*** Raw data ***
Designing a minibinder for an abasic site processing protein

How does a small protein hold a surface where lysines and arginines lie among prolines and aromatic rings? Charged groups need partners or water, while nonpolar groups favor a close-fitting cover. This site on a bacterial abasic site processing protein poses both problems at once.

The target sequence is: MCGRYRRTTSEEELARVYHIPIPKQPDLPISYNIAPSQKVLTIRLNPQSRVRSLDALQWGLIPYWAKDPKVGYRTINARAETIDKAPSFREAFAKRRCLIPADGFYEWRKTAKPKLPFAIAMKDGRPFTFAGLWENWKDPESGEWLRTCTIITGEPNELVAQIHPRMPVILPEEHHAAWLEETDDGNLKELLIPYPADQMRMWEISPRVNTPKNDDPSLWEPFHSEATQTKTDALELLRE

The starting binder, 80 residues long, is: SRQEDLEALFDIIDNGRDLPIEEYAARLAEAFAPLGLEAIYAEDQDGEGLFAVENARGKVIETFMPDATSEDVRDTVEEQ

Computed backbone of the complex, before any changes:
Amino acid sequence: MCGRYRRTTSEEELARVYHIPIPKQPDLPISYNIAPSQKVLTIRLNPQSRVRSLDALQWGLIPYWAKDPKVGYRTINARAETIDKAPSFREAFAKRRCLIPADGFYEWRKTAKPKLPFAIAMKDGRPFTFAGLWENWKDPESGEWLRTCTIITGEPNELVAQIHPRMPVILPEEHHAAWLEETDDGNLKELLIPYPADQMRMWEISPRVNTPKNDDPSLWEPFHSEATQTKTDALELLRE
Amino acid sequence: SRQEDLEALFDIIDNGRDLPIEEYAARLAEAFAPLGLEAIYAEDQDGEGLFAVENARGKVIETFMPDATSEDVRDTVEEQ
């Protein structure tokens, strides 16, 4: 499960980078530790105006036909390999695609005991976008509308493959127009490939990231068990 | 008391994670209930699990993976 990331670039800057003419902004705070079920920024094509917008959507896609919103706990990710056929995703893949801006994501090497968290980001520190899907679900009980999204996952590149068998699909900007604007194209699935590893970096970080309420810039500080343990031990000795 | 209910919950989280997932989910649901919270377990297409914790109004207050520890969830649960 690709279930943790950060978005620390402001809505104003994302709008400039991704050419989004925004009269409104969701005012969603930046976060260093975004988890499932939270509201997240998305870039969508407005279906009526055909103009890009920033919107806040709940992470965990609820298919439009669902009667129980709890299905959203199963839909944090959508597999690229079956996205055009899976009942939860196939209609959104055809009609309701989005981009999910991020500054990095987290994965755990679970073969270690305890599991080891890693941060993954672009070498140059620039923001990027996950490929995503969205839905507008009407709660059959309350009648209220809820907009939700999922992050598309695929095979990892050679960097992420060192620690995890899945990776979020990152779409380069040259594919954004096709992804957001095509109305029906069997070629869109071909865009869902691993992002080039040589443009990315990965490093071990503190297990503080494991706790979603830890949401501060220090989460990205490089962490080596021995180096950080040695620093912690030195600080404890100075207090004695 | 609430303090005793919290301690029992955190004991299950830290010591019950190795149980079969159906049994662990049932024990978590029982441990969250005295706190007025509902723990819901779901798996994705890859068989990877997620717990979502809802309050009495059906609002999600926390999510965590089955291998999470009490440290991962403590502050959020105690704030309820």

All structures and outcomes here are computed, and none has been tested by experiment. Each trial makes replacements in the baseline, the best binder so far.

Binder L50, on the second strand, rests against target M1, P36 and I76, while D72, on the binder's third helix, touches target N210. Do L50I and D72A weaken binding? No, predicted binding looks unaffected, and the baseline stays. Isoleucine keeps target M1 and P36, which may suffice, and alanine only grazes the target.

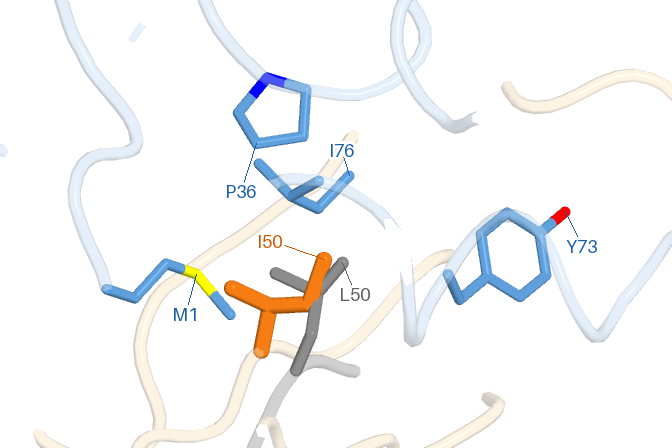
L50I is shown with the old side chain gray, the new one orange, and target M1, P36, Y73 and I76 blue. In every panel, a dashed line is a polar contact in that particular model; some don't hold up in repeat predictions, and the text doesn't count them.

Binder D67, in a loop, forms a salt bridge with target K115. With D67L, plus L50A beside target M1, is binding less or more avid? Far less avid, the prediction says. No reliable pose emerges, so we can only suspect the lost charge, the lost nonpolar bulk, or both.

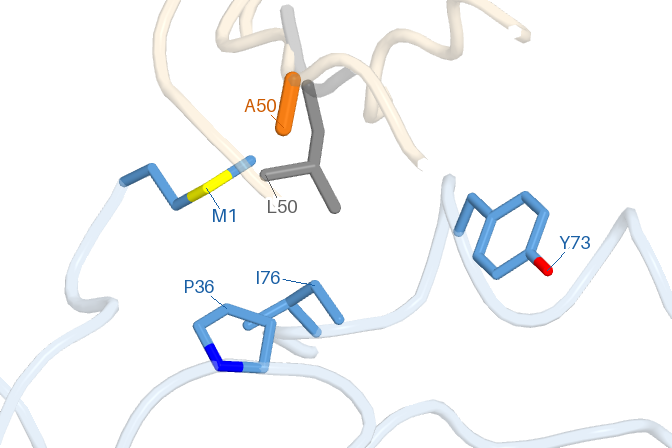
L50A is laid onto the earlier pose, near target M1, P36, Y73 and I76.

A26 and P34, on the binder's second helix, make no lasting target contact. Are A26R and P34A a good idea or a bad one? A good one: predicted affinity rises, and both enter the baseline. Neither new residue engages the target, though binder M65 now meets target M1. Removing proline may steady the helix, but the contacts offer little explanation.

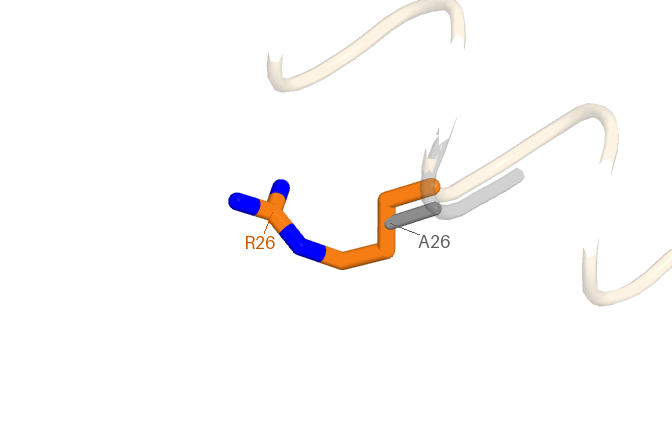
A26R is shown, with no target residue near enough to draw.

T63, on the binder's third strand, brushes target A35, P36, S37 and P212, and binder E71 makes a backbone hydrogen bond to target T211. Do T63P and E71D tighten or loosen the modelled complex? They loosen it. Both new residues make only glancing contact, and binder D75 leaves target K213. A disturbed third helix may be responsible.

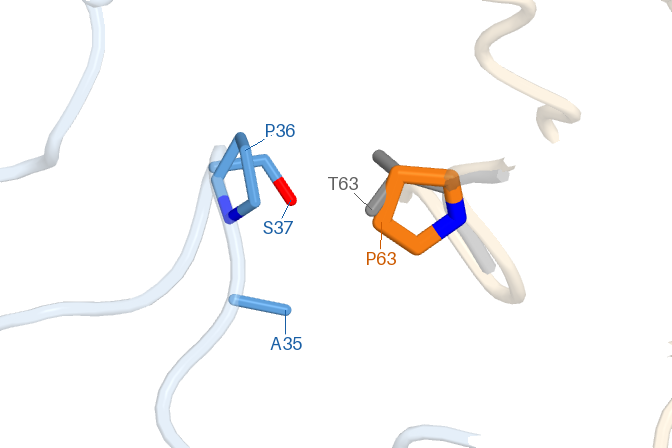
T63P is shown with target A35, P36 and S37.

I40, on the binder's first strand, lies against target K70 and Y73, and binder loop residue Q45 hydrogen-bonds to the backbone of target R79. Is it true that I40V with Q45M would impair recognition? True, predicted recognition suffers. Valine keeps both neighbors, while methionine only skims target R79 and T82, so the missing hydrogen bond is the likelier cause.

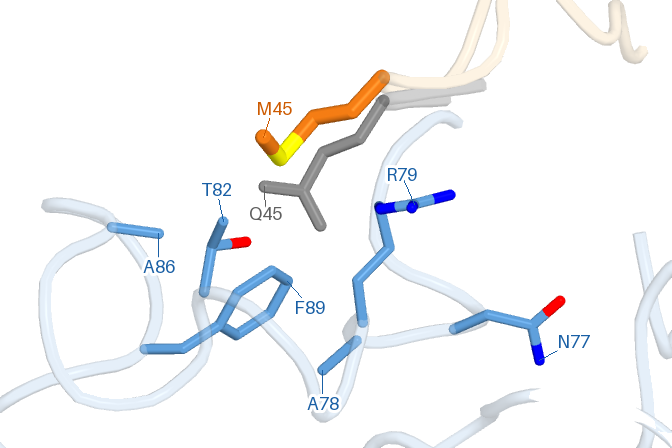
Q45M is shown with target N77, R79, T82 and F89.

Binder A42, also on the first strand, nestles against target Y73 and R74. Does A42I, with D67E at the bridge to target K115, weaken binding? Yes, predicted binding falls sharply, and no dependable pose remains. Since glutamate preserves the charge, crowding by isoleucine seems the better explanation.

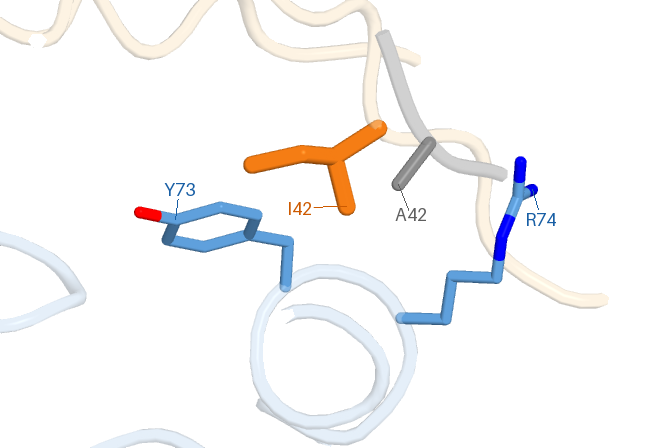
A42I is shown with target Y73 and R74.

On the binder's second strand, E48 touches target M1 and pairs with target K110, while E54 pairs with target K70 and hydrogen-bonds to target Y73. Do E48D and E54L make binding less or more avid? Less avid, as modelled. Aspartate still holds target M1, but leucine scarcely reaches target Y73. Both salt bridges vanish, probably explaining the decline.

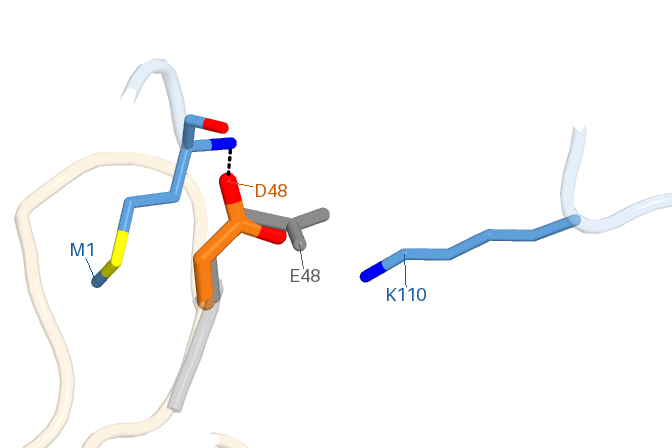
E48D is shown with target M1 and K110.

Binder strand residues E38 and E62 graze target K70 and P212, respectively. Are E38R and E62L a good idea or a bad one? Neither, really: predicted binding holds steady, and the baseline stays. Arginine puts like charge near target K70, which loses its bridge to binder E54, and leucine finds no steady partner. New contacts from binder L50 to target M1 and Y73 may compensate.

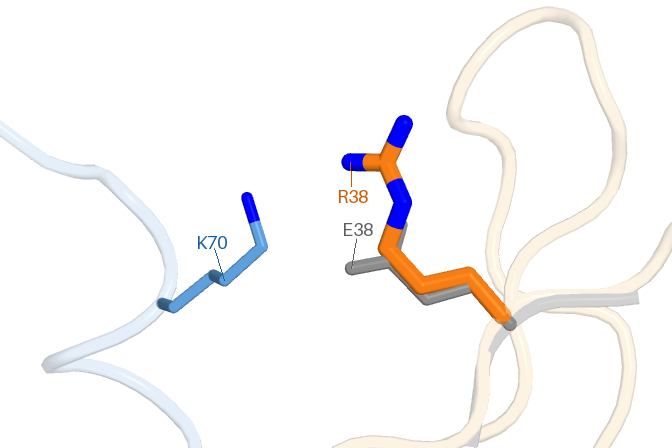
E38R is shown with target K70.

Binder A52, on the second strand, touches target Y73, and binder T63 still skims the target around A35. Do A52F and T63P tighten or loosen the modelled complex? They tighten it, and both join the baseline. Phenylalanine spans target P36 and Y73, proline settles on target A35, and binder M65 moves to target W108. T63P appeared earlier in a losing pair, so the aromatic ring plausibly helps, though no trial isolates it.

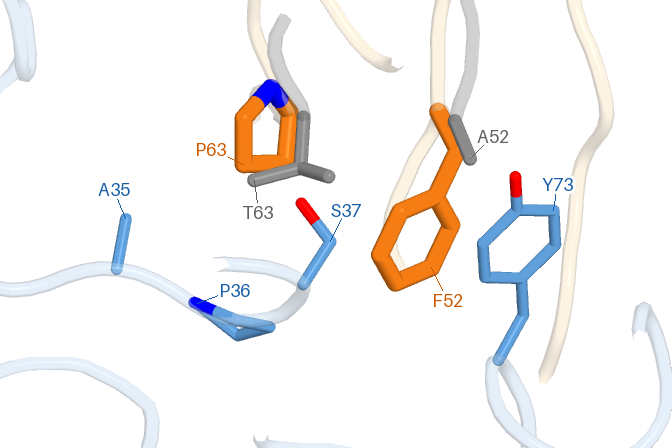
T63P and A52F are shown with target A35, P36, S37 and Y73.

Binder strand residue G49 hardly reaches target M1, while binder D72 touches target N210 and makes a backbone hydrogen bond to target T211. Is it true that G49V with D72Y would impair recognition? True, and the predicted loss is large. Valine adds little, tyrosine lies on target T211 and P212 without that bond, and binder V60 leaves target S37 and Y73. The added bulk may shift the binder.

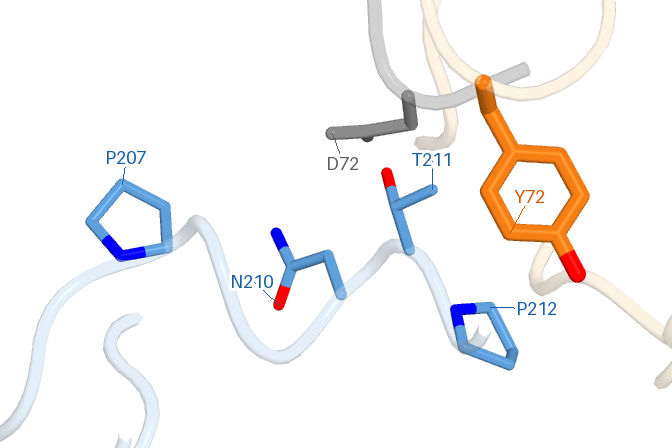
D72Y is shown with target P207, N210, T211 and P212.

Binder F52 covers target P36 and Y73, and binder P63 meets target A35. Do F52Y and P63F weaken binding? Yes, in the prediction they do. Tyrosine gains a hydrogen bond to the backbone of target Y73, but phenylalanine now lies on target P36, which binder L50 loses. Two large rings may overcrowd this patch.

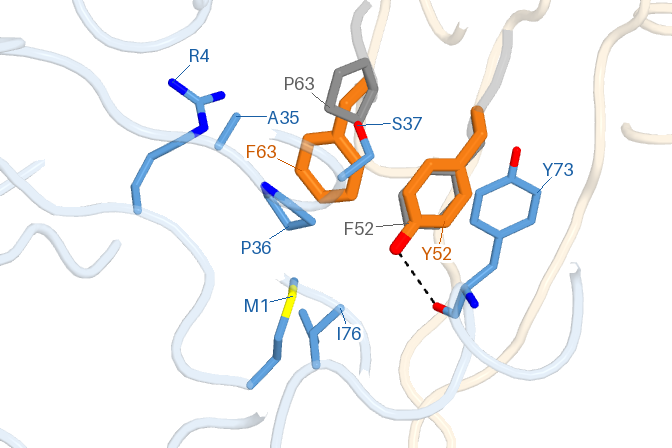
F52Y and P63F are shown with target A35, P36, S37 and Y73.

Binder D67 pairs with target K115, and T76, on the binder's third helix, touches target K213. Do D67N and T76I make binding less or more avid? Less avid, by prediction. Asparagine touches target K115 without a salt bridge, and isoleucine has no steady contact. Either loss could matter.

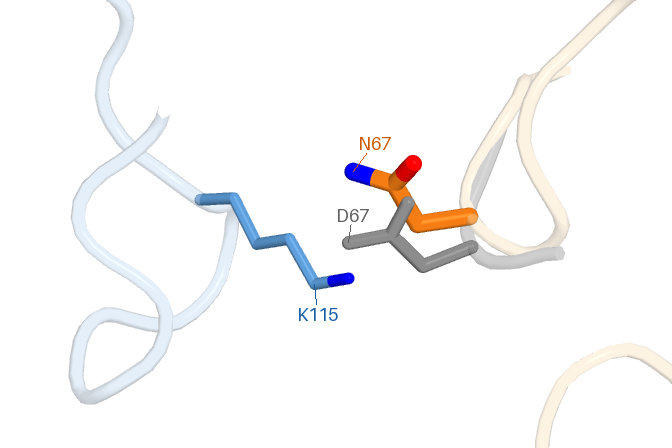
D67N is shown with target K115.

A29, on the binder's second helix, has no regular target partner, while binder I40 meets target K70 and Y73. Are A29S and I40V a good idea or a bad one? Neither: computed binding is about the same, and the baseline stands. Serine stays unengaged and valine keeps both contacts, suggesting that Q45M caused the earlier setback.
*** End of Raw data ***
Exercise aim:
Set down all of the entries exactly as they appear, but keep the images out.

Response:
Designing a minibinder for an abasic site processing protein

How does a small protein hold a surface where lysines and arginines lie among prolines and aromatic rings? Charged groups need partners or water, while nonpolar groups favor a close-fitting cover. This site on a bacterial abasic site processing protein poses both problems at once.

The target sequence is: MCGRYRRTTSEEELARVYHIPIPKQPDLPISYNIAPSQKVLTIRLNPQSRVRSLDALQWGLIPYWAKDPKVGYRTINARAETIDKAPSFREAFAKRRCLIPADGFYEWRKTAKPKLPFAIAMKDGRPFTFAGLWENWKDPESGEWLRTCTIITGEPNELVAQIHPRMPVILPEEHHAAWLEETDDGNLKELLIPYPADQMRMWEISPRVNTPKNDDPSLWEPFHSEATQTKTDALELLRE

The starting binder, 80 residues long, is: SRQEDLEALFDIIDNGRDLPIEEYAARLAEAFAPLGLEAIYAEDQDGEGLFAVENARGKVIETFMPDATSEDVRDTVEEQ

Computed backbone of the complex, before any changes:
Amino acid sequence: MCGRYRRTTSEEELARVYHIPIPKQPDLPISYNIAPSQKVLTIRLNPQSRVRSLDALQWGLIPYWAKDPKVGYRTINARAETIDKAPSFREAFAKRRCLIPADGFYEWRKTAKPKLPFAIAMKDGRPFTFAGLWENWKDPESGEWLRTCTIITGEPNELVAQIHPRMPVILPEEHHAAWLEETDDGNLKELLIPYPADQMRMWEISPRVNTPKNDDPSLWEPFHSEATQTKTDALELLRE
Amino acid sequence: SRQEDLEALFDIIDNGRDLPIEEYAARLAEAFAPLGLEAIYAEDQDGEGLFAVENARGKVIETFMPDATSEDVRDTVEEQ
């Protein structure tokens, strides 16, 4: 499960980078530790105006036909390999695609005991976008509308493959127009490939990231068990 | 008391994670209930699990993976 990331670039800057003419902004705070079920920024094509917008959507896609919103706990990710056929995703893949801006994501090497968290980001520190899907679900009980999204996952590149068998699909900007604007194209699935590893970096970080309420810039500080343990031990000795 | 209910919950989280997932989910649901919270377990297409914790109004207050520890969830649960 690709279930943790950060978005620390402001809505104003994302709008400039991704050419989004925004009269409104969701005012969603930046976060260093975004988890499932939270509201997240998305870039969508407005279906009526055909103009890009920033919107806040709940992470965990609820298919439009669902009667129980709890299905959203199963839909944090959508597999690229079956996205055009899976009942939860196939209609959104055809009609309701989005981009999910991020500054990095987290994965755990679970073969270690305890599991080891890693941060993954672009070498140059620039923001990027996950490929995503969205839905507008009407709660059959309350009648209220809820907009939700999922992050598309695929095979990892050679960097992420060192620690995890899945990776979020990152779409380069040259594919954004096709992804957001095509109305029906069997070629869109071909865009869902691993992002080039040589443009990315990965490093071990503190297990503080494991706790979603830890949401501060220090989460990205490089962490080596021995180096950080040695620093912690030195600080404890100075207090004695 | 609430303090005793919290301690029992955190004991299950830290010591019950190795149980079969159906049994662990049932024990978590029982441990969250005295706190007025509902723990819901779901798996994705890859068989990877997620717990979502809802309050009495059906609002999600926390999510965590089955291998999470009490440290991962403590502050959020105690704030309820």

All structures and outcomes here are computed, and none has been tested by experiment. Each trial makes replacements in the baseline, the best binder so far.

Binder L50, on the second strand, rests against target M1, P36 and I76, while D72, on the binder's third helix, touches target N210. Do L50I and D72A weaken binding? No, predicted binding looks unaffected, and the baseline stays. Isoleucine keeps target M1 and P36, which may suffice, and alanine only grazes the target.

L50I is shown with the old side chain gray, the new one orange, and target M1, P36, Y73 and I76 blue. In every panel, a dashed line is a polar contact in that particular model; some don't hold up in repeat predictions, and the text doesn't count them.

Binder D67, in a loop, forms a salt bridge with target K115. With D67L, plus L50A beside target M1, is binding less or more avid? Far less avid, the prediction says. No reliable pose emerges, so we can only suspect the lost charge, the lost nonpolar bulk, or both.

L50A is laid onto the earlier pose, near target M1, P36, Y73 and I76.

A26 and P34, on the binder's second helix, make no lasting target contact. Are A26R and P34A a good idea or a bad one? A good one: predicted affinity rises, and both enter the baseline. Neither new residue engages the target, though binder M65 now meets target M1. Removing proline may steady the helix, but the contacts offer little explanation.

A26R is shown, with no target residue near enough to draw.

T63, on the binder's third strand, brushes target A35, P36, S37 and P212, and binder E71 makes a backbone hydrogen bond to target T211. Do T63P and E71D tighten or loosen the modelled complex? They loosen it. Both new residues make only glancing contact, and binder D75 leaves target K213. A disturbed third helix may be responsible.

T63P is shown with target A35, P36 and S37.

I40, on the binder's first strand, lies against target K70 and Y73, and binder loop residue Q45 hydrogen-bonds to the backbone of target R79. Is it true that I40V with Q45M would impair recognition? True, predicted recognition suffers. Valine keeps both neighbors, while methionine only skims target R79 and T82, so the missing hydrogen bond is the likelier cause.

Q45M is shown with target N77, R79, T82 and F89.

Binder A42, also on the first strand, nestles against target Y73 and R74. Does A42I, with D67E at the bridge to target K115, weaken binding? Yes, predicted binding falls sharply, and no dependable pose remains. Since glutamate preserves the charge, crowding by isoleucine seems the better explanation.

A42I is shown with target Y73 and R74.

On the binder's second strand, E48 touches target M1 and pairs with target K110, while E54 pairs with target K70 and hydrogen-bonds to target Y73. Do E48D and E54L make binding less or more avid? Less avid, as modelled. Aspartate still holds target M1, but leucine scarcely reaches target Y73. Both salt bridges vanish, probably explaining the decline.

E48D is shown with target M1 and K110.

Binder strand residues E38 and E62 graze target K70 and P212, respectively. Are E38R and E62L a good idea or a bad one? Neither, really: predicted binding holds steady, and the baseline stays. Arginine puts like charge near target K70, which loses its bridge to binder E54, and leucine finds no steady partner. New contacts from binder L50 to target M1 and Y73 may compensate.

E38R is shown with target K70.

Binder A52, on the second strand, touches target Y73, and binder T63 still skims the target around A35. Do A52F and T63P tighten or loosen the modelled complex? They tighten it, and both join the baseline. Phenylalanine spans target P36 and Y73, proline settles on target A35, and binder M65 moves to target W108. T63P appeared earlier in a losing pair, so the aromatic ring plausibly helps, though no trial isolates it.

T63P and A52F are shown with target A35, P36, S37 and Y73.

Binder strand residue G49 hardly reaches target M1, while binder D72 touches target N210 and makes a backbone hydrogen bond to target T211. Is it true that G49V with D72Y would impair recognition? True, and the predicted loss is large. Valine adds little, tyrosine lies on target T211 and P212 without that bond, and binder V60 leaves target S37 and Y73. The added bulk may shift the binder.

D72Y is shown with target P207, N210, T211 and P212.

Binder F52 covers target P36 and Y73, and binder P63 meets target A35. Do F52Y and P63F weaken binding? Yes, in the prediction they do. Tyrosine gains a hydrogen bond to the backbone of target Y73, but phenylalanine now lies on target P36, which binder L50 loses. Two large rings may overcrowd this patch.

F52Y and P63F are shown with target A35, P36, S37 and Y73.

Binder D67 pairs with target K115, and T76, on the binder's third helix, touches target K213. Do D67N and T76I make binding less or more avid? Less avid, by prediction. Asparagine touches target K115 without a salt bridge, and isoleucine has no steady contact. Either loss could matter.

D67N is shown with target K115.

A29, on the binder's second helix, has no regular target partner, while binder I40 meets target K70 and Y73. Are A29S and I40V a good idea or a bad one? Neither: computed binding is about the same, and the baseline stands. Serine stays unengaged and valine keeps both contacts, suggesting that Q45M caused the earlier setback.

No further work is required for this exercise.